◆ **INSTRUCTIONS FOR THE TASK**
The answer must be every line from the entries below that includes "nuclease".

§ §

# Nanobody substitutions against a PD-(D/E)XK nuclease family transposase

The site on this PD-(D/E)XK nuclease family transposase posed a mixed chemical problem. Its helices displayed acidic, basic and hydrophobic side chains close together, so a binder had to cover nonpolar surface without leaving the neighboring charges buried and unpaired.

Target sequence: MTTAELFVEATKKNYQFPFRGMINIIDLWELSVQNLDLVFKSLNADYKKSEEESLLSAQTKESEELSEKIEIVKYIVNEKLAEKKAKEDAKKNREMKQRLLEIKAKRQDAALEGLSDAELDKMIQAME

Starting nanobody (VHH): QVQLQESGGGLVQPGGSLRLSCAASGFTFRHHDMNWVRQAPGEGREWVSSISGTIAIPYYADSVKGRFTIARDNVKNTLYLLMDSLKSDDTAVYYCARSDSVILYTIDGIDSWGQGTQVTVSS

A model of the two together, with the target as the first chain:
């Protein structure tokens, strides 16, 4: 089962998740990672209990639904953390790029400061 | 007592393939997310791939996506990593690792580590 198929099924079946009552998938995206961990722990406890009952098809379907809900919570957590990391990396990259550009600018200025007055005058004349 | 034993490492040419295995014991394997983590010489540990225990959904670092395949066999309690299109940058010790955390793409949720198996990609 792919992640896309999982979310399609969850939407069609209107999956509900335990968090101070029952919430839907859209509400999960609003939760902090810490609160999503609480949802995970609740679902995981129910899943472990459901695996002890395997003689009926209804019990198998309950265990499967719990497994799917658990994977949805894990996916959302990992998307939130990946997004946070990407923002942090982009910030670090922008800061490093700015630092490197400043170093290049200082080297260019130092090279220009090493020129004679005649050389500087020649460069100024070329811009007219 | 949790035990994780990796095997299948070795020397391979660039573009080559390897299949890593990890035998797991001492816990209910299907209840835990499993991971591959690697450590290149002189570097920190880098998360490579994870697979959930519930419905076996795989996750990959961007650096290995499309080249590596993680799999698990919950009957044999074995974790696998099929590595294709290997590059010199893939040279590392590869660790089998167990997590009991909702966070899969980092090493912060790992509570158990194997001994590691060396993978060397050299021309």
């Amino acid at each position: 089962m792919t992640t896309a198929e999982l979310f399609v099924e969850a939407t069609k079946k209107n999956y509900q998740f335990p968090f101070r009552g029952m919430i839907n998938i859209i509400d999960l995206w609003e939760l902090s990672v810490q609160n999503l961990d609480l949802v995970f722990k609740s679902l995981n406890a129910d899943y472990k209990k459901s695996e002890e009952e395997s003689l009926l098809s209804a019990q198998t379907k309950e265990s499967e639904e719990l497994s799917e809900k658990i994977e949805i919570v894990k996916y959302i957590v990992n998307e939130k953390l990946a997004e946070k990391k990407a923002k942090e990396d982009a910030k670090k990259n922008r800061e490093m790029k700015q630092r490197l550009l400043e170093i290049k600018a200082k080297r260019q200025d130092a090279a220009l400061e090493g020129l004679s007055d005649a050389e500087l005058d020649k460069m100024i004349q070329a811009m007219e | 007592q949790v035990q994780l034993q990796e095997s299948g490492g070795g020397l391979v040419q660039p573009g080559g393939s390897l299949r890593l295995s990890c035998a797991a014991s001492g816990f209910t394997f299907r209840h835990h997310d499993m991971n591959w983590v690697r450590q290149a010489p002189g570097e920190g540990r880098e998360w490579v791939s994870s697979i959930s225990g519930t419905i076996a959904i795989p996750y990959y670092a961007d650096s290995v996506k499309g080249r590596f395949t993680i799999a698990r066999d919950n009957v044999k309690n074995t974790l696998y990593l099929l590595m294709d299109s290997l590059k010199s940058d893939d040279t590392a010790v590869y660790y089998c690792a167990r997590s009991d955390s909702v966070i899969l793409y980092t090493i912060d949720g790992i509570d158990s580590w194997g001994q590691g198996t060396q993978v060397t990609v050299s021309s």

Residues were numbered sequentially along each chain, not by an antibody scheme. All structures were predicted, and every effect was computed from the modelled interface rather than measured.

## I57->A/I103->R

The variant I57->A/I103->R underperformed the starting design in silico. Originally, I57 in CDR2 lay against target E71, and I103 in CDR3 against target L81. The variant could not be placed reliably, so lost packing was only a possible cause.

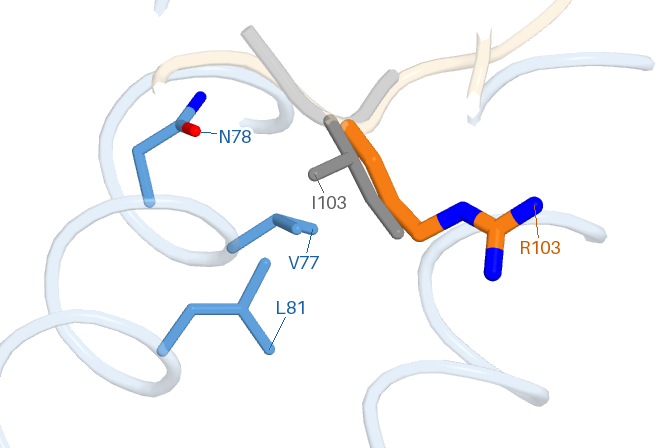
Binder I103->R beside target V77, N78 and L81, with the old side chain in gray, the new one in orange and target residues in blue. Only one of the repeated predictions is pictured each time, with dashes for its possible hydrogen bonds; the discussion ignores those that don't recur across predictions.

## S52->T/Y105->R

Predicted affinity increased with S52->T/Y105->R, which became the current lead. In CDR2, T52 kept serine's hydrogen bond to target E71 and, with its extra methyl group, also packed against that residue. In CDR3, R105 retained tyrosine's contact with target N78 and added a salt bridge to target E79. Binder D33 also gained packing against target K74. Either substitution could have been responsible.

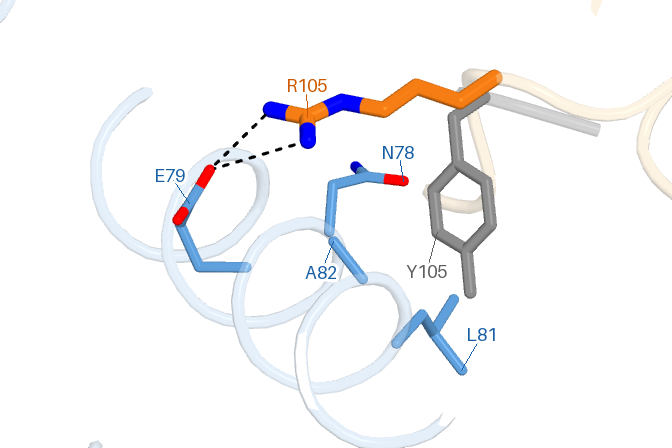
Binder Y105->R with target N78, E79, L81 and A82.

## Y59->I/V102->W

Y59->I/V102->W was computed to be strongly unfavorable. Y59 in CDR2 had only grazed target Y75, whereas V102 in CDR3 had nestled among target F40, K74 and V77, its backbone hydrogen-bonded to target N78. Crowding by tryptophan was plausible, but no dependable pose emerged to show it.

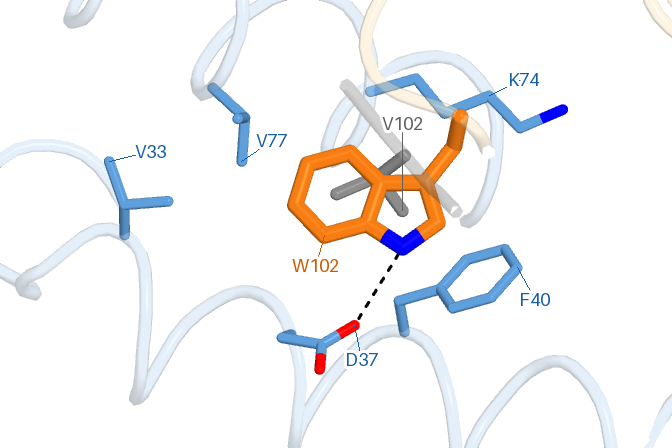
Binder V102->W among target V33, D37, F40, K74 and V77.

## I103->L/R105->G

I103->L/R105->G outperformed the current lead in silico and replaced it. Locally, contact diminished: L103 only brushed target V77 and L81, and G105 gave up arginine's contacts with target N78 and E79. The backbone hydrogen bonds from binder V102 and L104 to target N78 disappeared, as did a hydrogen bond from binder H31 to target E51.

§ §

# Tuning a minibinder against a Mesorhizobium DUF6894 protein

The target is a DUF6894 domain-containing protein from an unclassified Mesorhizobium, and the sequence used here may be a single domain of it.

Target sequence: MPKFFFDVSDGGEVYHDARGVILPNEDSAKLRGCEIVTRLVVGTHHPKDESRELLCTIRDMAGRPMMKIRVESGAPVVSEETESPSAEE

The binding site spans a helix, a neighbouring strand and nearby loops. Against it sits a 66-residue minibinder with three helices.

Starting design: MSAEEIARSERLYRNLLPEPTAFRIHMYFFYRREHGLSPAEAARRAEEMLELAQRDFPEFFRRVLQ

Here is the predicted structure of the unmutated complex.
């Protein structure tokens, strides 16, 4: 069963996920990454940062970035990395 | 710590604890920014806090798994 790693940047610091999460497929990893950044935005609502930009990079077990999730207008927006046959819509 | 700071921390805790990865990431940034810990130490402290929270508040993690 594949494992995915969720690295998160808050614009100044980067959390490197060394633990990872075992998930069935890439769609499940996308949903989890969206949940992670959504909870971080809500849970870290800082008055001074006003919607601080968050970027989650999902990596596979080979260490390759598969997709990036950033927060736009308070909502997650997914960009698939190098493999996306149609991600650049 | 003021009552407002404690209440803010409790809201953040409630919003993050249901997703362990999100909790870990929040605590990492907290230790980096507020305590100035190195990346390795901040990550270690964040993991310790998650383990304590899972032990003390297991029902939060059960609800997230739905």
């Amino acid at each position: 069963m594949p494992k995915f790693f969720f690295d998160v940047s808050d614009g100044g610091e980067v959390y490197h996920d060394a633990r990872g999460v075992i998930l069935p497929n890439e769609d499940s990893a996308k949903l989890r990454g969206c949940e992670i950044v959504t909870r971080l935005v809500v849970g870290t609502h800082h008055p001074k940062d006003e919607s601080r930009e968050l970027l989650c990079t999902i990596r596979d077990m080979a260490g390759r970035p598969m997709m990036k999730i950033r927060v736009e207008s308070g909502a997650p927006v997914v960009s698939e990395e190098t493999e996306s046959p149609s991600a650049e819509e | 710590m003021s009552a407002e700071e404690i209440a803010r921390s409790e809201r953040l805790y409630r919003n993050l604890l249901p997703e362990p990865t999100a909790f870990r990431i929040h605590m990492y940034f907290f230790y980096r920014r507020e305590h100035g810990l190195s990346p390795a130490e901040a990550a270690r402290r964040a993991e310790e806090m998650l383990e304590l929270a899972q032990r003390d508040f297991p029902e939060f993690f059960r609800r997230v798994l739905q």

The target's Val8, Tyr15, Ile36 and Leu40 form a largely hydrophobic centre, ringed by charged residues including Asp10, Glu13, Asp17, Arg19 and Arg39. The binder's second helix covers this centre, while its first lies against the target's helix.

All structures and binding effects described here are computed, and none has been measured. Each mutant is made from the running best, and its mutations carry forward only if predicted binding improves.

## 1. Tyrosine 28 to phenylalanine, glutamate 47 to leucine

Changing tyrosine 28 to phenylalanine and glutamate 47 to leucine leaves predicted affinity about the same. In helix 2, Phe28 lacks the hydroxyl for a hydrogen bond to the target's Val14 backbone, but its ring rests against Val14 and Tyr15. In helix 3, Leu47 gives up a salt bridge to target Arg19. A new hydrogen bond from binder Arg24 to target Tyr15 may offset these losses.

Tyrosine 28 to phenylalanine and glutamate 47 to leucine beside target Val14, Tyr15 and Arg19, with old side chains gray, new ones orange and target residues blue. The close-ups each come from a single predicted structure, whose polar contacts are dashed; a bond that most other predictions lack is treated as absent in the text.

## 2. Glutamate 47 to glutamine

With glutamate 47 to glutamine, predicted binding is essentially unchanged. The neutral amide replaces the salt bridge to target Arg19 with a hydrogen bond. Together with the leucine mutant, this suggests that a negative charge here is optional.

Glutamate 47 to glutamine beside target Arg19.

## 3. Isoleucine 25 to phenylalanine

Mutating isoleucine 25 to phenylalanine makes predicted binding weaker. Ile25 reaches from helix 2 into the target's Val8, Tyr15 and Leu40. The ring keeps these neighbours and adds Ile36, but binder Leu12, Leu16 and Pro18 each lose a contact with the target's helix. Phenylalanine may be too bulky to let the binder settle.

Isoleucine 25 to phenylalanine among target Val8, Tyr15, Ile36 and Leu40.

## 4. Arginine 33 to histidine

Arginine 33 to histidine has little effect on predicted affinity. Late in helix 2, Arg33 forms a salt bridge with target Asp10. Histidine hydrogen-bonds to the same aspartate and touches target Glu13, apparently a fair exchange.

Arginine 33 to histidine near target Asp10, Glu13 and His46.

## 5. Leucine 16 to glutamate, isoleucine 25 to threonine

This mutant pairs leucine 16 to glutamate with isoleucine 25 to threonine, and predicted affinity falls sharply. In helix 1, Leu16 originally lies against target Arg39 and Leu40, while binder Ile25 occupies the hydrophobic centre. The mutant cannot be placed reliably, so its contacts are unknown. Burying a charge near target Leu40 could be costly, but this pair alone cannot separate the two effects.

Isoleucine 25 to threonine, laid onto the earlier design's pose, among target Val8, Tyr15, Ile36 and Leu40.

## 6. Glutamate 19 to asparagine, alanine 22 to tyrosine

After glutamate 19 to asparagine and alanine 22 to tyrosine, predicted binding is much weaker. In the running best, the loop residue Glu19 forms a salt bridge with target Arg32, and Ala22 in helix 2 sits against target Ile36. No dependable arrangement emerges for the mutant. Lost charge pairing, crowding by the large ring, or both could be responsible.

§ §

◆ **SOLUTION TO THIS EXERCISE**
# Nanobody substitutions against a PD-(D/E)XK nuclease family transposase
The site on this PD-(D/E)XK nuclease family transposase posed a mixed chemical problem. Its helices displayed acidic, basic and hydrophobic side chains close together, so a binder had to cover nonpolar surface without leaving the neighboring charges buried and unpaired.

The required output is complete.